State Dept. reports weekend terrorist attack on Camp Hurriya, Iraq
Monday, February 11, 2013 at 12:24PM Saddam Hussein, who supported MEK, had a hunting lodge at Camp Liberty, renamed Camp Hurriya. (Photo: U.S. Army)The State Dept. issued a formal announcement on Saturday, condemning the “vicious and senseless terrorist attack” at Camp Hurriya earlier that day. State said the attack killed 6 people and injured “dozens more.”
State said the government of Iraq would “promptly investigate the attack.”
Camp Hurriya was formerly Camp Liberty. Now the camp is used to house Iranian dissidents mostly belonging to a group called the People's Mujahedin of Iran.
The current government of Iraq customarily considered that group to be a terrorist group, moving the members from Camp Ashraf to the present location in 2012. The U.S. no longer designates the group as a terrorist group; former Sec. of State Hillary Clinton urged the change.
Supporters of the group believe Ashraf, where the group had actually stayed for more than two decades after being exiled in France in 1981, was safer than Camp Hurriya.
CNN reported:
The group was put on the list of Foreign Terrorist Organizations, which includes more than 50 groups like al Qaeda and Hezbollah, in 1997 because of the killing of six Americans in Iran in the 1970s and an attempted attack against the Iranian mission to the United Nations in 1992.
CNN also said the assault was a “rocket and mortar attack.”
State said:
We are consulting with the Government of Iraq and the United Nations Assistance Mission for Iraq (UNAMI) on the circumstances surrounding this tragedy, and we remain committed to assisting the Government of Iraq and UNAMI in their efforts to implement the December 25, 2011 agreement.

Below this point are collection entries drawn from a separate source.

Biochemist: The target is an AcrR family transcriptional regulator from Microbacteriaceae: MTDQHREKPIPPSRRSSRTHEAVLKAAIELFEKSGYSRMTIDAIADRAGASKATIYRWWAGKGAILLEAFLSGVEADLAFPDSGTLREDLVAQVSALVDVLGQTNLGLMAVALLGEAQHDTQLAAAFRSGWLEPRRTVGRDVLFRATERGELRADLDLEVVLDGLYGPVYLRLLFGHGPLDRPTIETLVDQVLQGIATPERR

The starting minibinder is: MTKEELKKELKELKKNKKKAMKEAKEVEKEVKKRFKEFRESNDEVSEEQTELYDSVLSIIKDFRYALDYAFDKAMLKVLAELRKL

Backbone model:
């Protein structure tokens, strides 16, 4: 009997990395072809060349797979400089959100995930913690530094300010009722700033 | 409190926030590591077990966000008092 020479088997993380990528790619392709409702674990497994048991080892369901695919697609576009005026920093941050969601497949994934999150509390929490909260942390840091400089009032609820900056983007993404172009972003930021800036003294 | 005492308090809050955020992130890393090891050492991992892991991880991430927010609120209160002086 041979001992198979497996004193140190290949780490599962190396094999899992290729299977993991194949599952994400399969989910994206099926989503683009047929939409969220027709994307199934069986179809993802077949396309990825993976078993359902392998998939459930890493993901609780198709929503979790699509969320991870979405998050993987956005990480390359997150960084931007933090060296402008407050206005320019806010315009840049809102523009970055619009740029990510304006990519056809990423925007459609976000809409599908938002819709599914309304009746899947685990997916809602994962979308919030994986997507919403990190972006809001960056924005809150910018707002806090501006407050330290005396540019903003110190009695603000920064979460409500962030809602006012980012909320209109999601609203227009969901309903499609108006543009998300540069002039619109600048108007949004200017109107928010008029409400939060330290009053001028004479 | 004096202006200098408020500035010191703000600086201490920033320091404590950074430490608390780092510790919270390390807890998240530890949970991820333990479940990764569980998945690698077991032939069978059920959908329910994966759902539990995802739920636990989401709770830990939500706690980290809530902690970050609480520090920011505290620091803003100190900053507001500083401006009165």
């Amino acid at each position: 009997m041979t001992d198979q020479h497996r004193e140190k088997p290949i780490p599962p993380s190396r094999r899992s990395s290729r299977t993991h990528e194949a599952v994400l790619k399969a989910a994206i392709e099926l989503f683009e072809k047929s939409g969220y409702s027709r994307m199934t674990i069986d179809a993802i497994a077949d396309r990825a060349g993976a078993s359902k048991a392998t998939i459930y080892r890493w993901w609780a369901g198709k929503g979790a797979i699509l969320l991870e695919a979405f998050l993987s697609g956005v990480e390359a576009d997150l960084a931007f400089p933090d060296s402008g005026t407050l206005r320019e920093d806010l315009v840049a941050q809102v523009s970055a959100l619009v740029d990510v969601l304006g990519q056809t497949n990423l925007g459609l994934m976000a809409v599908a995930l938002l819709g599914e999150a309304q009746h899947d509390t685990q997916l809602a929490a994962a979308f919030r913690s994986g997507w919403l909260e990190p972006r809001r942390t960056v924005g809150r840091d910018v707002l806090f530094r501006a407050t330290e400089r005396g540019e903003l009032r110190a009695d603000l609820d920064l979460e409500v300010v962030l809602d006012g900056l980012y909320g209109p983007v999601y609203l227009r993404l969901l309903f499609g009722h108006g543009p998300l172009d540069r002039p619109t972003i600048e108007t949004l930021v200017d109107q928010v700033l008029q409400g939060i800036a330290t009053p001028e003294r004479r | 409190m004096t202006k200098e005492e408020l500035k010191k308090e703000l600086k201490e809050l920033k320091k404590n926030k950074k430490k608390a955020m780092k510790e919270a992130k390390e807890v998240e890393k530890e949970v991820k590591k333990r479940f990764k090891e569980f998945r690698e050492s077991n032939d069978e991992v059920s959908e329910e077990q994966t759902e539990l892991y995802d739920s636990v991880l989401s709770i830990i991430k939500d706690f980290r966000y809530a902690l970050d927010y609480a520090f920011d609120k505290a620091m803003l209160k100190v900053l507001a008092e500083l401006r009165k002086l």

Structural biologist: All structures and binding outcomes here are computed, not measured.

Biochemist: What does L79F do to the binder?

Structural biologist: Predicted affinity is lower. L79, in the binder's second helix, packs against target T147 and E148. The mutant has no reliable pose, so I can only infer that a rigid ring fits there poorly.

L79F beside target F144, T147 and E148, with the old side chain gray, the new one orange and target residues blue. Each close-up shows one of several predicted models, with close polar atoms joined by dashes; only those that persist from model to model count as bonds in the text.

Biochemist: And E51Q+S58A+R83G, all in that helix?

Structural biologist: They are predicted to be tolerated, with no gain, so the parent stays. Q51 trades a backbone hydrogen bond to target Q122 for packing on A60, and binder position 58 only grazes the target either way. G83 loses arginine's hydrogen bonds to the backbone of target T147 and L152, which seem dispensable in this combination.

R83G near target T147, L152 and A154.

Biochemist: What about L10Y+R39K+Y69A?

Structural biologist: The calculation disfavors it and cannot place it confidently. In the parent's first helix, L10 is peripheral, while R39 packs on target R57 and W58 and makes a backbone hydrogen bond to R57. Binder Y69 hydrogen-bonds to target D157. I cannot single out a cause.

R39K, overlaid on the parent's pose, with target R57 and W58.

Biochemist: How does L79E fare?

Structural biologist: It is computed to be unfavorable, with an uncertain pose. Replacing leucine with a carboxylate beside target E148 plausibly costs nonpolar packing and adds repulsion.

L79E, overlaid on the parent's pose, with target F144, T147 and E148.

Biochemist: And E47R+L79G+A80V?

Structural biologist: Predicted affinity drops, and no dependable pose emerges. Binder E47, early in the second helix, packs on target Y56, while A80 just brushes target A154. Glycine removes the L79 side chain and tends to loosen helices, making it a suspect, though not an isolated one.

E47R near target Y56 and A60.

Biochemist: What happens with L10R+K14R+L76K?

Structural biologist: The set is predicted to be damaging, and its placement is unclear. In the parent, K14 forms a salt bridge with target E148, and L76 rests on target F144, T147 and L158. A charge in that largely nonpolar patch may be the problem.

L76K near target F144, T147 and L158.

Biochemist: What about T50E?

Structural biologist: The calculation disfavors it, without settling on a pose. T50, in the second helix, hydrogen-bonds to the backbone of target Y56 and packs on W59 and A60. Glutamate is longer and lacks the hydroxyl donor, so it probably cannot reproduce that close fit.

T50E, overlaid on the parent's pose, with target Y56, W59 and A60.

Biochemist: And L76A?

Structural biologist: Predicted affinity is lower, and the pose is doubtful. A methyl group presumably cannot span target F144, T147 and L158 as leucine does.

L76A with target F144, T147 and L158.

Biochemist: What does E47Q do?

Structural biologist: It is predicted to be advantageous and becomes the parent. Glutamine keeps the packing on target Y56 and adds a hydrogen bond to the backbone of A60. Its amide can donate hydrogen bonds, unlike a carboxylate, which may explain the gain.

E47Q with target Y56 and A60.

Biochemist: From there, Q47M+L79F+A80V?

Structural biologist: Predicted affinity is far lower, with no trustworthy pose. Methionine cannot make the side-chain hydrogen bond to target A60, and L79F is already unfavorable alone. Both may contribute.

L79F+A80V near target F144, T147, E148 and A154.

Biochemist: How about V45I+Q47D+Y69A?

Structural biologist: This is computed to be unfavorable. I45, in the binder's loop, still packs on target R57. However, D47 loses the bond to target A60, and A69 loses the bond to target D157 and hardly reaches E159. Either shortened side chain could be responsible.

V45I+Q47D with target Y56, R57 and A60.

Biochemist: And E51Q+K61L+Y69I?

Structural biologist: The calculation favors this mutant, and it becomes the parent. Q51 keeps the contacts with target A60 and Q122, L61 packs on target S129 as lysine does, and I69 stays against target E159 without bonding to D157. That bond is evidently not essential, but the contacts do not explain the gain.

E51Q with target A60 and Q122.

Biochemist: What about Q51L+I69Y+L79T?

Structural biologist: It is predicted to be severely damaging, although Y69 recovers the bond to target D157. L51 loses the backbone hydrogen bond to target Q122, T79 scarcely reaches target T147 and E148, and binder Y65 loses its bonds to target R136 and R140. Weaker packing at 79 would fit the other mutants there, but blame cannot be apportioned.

The People’s Mujahedin of Iran is the English name for the group traditionally called Mujahedeen-e-Khalq or MEK. The Council on Foreign Relations said Saddam Hussein supported the group with funds and arms:
The group publicly renounced terrorism in 2001 and has waged a sophisticated lobbying campaign in Washington to have its official status changed. The group was first designated as a terrorist organization by the Clinton administration. There is still controversy over delisting the group.